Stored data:
------------------------------------------------
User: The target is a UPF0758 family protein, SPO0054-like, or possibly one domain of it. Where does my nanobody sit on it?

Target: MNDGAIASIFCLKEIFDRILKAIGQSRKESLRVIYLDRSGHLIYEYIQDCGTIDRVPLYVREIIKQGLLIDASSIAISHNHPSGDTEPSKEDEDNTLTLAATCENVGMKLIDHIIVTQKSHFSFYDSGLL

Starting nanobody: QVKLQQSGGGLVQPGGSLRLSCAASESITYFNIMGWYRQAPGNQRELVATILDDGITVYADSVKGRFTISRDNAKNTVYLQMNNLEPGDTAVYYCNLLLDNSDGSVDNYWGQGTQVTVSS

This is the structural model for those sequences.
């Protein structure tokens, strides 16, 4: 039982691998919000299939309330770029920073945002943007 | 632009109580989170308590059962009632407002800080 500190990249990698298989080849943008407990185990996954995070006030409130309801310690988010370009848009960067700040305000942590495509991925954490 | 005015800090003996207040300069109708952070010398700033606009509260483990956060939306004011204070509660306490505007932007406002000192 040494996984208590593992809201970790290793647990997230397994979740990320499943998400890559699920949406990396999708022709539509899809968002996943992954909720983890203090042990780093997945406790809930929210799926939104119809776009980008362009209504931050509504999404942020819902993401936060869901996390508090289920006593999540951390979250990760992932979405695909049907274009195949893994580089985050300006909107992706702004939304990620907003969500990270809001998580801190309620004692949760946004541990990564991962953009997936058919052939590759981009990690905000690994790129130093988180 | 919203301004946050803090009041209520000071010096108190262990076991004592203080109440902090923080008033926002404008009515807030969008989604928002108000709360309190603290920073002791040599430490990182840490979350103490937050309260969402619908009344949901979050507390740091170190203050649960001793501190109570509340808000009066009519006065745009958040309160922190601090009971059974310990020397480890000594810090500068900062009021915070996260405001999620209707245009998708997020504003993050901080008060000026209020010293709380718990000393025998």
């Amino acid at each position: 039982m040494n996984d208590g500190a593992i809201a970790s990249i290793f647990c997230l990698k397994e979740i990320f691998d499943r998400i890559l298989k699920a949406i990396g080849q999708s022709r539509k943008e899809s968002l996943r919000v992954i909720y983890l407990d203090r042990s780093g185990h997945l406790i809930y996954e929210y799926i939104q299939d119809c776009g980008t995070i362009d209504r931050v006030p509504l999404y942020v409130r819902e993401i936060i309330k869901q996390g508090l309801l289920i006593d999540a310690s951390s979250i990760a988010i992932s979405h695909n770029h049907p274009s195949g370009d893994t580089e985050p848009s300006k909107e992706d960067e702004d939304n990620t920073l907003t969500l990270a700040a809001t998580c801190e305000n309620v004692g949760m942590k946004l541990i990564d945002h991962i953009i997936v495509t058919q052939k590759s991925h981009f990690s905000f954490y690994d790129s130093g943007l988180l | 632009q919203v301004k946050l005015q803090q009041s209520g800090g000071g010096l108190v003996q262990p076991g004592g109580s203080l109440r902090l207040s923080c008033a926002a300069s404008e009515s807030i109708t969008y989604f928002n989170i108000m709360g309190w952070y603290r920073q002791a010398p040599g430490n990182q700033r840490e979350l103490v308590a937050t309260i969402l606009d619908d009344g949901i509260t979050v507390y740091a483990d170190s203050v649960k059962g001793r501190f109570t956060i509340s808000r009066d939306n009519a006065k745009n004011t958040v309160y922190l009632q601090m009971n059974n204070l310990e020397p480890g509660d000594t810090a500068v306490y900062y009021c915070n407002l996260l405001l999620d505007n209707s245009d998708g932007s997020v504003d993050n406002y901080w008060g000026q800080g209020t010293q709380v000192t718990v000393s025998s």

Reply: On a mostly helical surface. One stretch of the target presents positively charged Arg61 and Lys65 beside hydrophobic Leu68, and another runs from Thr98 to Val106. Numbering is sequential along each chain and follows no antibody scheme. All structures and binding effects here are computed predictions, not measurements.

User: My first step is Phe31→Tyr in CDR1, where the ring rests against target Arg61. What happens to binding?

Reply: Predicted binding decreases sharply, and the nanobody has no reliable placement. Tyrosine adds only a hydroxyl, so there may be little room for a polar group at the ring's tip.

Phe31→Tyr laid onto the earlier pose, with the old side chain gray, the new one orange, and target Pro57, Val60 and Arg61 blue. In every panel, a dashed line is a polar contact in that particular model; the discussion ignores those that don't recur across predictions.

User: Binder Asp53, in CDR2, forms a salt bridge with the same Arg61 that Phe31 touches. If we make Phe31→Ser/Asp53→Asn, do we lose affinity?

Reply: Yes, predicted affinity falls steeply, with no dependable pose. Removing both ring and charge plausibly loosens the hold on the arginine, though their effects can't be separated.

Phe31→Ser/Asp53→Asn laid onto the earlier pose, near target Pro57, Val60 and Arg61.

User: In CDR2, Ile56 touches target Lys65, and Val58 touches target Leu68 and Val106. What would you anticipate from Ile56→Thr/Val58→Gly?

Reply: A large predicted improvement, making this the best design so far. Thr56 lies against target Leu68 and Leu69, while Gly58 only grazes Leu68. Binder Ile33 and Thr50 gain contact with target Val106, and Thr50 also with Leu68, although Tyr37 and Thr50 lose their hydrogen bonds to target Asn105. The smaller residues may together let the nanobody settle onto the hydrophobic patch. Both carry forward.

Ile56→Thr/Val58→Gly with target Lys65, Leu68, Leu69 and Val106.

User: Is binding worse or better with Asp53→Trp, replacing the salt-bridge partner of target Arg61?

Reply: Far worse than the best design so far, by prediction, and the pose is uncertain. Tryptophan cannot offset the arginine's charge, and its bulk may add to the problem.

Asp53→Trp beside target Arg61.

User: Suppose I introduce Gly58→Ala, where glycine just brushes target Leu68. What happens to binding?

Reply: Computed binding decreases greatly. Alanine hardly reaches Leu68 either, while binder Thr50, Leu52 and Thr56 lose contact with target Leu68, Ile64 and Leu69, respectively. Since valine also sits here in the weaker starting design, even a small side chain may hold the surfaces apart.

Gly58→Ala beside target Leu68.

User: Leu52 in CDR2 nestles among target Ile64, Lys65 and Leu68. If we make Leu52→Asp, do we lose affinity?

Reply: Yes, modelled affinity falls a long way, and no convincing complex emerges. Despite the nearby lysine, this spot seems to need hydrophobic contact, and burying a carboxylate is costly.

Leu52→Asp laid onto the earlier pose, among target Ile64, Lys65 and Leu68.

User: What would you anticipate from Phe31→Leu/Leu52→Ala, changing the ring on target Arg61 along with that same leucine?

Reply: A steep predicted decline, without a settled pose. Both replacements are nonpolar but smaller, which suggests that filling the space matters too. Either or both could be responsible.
------------------------------------------------
▶ **TASK PROMPT**
Return the lines from the one containing "User: What would" through the last line of the records. Include both ends and nothing else.

▶ **ANSWER BELOW**
User: What would you anticipate from Phe31→Leu/Leu52→Ala, changing the ring on target Arg61 along with that same leucine?

Reply: A steep predicted decline, without a settled pose. Both replacements are nonpolar but smaller, which suggests that filling the space matters too. Either or both could be responsible.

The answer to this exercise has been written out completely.